### [Record extracts]
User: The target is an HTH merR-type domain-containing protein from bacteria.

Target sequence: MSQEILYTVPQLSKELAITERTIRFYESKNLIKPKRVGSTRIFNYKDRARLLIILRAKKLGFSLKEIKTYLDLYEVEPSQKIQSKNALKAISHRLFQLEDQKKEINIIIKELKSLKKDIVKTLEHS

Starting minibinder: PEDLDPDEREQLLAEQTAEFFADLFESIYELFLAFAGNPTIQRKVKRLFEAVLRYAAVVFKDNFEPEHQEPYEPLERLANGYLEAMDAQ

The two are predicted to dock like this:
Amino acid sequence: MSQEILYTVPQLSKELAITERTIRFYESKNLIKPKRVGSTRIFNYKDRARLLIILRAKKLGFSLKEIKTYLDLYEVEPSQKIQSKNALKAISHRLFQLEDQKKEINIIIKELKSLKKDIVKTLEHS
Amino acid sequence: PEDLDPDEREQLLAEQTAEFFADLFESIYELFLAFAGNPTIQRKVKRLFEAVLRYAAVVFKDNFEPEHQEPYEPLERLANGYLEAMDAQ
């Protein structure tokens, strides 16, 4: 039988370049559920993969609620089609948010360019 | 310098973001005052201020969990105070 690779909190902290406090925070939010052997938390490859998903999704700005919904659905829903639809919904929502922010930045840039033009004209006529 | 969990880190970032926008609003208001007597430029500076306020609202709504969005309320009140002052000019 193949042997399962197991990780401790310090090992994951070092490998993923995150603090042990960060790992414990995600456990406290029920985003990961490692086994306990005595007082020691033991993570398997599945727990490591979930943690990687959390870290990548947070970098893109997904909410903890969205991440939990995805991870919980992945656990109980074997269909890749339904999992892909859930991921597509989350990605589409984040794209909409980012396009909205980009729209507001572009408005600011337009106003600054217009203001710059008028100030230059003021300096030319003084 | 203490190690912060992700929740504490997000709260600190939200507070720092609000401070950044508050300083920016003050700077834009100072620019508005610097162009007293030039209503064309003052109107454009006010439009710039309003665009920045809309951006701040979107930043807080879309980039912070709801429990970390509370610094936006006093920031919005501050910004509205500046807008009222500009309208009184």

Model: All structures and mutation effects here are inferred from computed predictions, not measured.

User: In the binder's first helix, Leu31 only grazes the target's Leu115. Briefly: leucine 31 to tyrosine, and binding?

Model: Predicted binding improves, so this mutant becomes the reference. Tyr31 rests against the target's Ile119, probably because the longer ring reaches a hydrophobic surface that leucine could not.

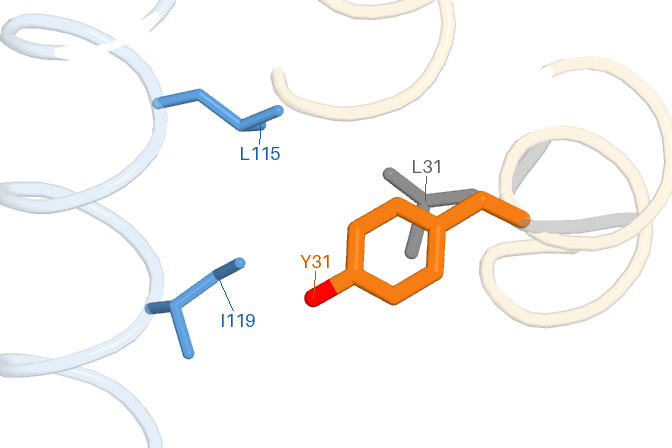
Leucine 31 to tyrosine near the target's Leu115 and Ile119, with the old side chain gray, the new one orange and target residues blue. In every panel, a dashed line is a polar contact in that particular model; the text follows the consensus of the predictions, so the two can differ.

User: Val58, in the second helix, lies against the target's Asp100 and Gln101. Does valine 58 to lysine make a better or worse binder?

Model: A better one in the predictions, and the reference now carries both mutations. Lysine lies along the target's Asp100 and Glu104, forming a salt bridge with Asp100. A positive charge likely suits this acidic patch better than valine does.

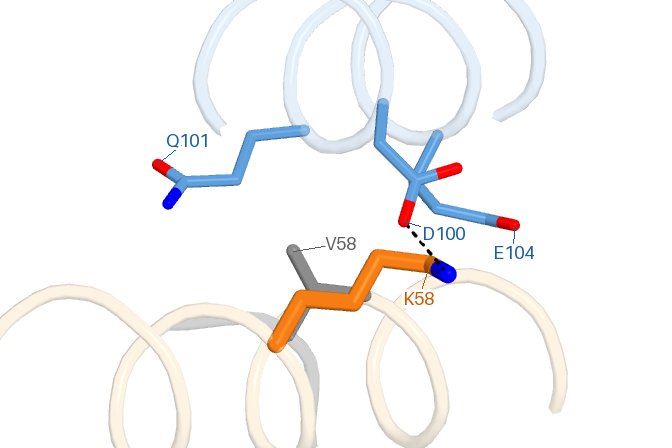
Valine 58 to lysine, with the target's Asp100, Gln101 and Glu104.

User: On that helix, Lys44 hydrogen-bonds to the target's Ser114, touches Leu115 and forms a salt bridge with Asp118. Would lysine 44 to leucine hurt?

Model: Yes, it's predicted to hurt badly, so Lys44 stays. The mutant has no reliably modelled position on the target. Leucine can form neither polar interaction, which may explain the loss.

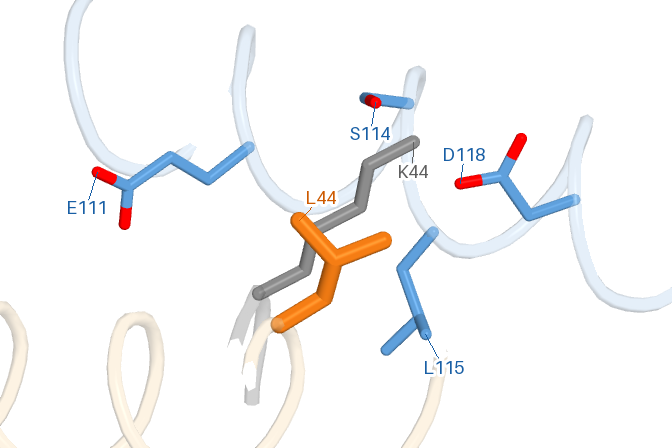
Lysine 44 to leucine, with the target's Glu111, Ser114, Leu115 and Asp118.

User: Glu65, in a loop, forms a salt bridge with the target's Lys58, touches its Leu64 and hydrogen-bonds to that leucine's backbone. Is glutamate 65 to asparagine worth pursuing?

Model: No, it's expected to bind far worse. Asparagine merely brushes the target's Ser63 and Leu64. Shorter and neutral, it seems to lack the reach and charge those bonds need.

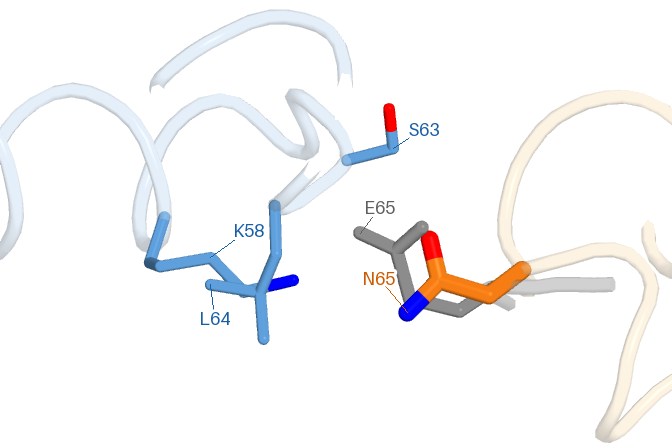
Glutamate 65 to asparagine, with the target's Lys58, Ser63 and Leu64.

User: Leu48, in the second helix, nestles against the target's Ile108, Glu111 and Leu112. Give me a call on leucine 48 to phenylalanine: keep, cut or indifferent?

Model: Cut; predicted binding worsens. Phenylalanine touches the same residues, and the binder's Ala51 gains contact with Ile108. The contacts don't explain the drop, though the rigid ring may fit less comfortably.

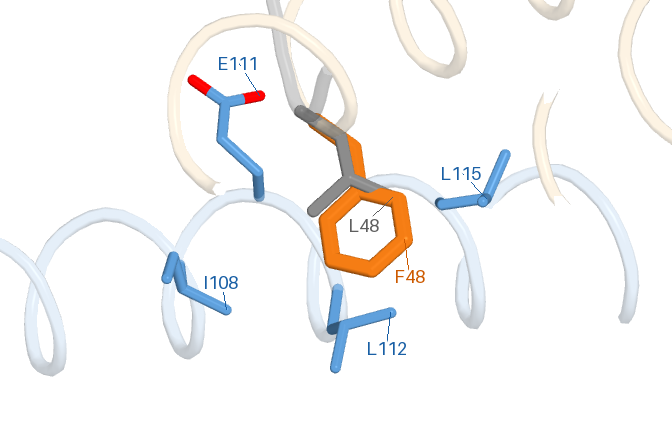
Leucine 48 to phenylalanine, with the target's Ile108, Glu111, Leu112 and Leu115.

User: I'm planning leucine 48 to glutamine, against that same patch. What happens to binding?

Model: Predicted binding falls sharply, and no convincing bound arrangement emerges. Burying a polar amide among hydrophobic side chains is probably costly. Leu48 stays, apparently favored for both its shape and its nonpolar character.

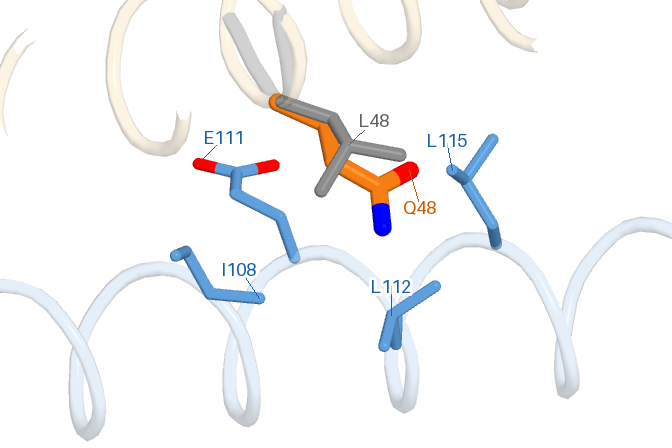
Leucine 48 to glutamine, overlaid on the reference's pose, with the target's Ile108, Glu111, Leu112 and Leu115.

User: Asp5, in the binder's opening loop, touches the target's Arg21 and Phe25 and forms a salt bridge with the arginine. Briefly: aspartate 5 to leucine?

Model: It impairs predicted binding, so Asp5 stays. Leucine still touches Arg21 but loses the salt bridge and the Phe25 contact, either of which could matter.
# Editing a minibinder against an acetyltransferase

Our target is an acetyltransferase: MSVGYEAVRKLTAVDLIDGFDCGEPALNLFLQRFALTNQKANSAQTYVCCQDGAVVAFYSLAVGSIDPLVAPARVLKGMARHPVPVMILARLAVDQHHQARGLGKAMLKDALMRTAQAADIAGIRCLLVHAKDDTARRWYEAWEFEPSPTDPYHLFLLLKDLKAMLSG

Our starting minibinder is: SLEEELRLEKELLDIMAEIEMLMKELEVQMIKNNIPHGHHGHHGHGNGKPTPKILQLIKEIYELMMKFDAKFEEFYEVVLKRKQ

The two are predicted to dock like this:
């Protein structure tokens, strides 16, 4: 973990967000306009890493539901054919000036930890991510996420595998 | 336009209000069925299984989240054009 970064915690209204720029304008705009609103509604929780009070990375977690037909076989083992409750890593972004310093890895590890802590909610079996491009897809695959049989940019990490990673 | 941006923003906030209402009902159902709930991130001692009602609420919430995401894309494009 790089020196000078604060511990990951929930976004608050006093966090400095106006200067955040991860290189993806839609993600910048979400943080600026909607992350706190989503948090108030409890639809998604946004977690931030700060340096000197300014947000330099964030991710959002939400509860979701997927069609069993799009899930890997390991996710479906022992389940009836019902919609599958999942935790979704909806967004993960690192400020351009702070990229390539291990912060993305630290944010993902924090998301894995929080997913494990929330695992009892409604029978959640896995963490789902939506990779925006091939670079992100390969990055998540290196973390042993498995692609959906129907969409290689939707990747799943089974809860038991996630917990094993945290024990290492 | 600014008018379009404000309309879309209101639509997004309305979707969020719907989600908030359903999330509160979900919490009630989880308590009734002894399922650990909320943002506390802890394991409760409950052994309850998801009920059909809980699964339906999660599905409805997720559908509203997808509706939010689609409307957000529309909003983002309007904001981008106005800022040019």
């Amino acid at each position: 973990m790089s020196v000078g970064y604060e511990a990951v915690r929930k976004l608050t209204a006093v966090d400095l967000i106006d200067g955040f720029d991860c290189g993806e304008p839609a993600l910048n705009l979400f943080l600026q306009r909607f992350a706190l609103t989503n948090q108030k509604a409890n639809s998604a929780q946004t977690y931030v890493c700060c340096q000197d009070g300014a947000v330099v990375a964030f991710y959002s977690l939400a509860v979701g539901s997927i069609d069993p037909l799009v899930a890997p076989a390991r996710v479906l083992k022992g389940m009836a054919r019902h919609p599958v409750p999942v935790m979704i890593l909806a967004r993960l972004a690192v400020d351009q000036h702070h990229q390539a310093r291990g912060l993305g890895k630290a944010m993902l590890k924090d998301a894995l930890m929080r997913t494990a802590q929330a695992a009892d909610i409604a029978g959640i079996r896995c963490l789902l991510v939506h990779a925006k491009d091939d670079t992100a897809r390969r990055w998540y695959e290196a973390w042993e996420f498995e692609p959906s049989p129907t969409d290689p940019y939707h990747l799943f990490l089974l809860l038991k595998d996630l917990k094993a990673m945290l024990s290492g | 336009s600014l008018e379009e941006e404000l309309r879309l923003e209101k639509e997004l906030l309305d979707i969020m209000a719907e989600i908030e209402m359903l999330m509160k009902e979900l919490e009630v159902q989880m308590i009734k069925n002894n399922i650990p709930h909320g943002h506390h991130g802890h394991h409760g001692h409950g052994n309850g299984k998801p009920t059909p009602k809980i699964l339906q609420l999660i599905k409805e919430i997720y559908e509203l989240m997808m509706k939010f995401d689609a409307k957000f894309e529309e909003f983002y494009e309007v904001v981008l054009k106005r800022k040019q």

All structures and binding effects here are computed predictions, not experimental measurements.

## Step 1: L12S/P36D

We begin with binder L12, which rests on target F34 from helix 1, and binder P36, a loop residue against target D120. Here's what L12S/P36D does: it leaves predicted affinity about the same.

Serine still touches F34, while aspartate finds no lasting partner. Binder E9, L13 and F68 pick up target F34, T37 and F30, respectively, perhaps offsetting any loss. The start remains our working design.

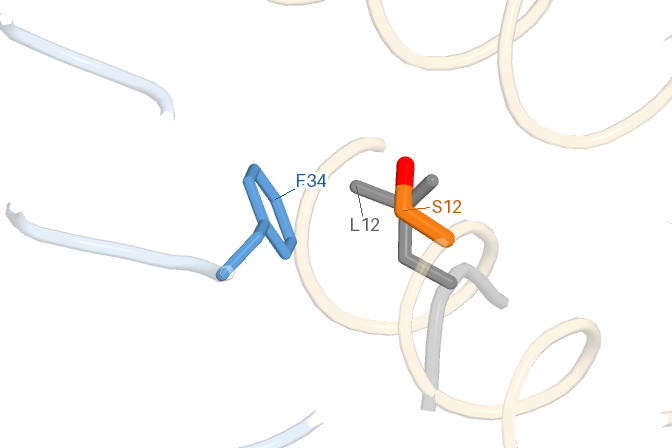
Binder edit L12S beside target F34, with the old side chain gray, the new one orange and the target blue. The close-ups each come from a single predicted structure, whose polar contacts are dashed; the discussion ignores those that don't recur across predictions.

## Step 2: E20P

### [What the task requires]
Find the number of lines in the entries above that hold the string "effects", and write only that number.

### [Task result]
2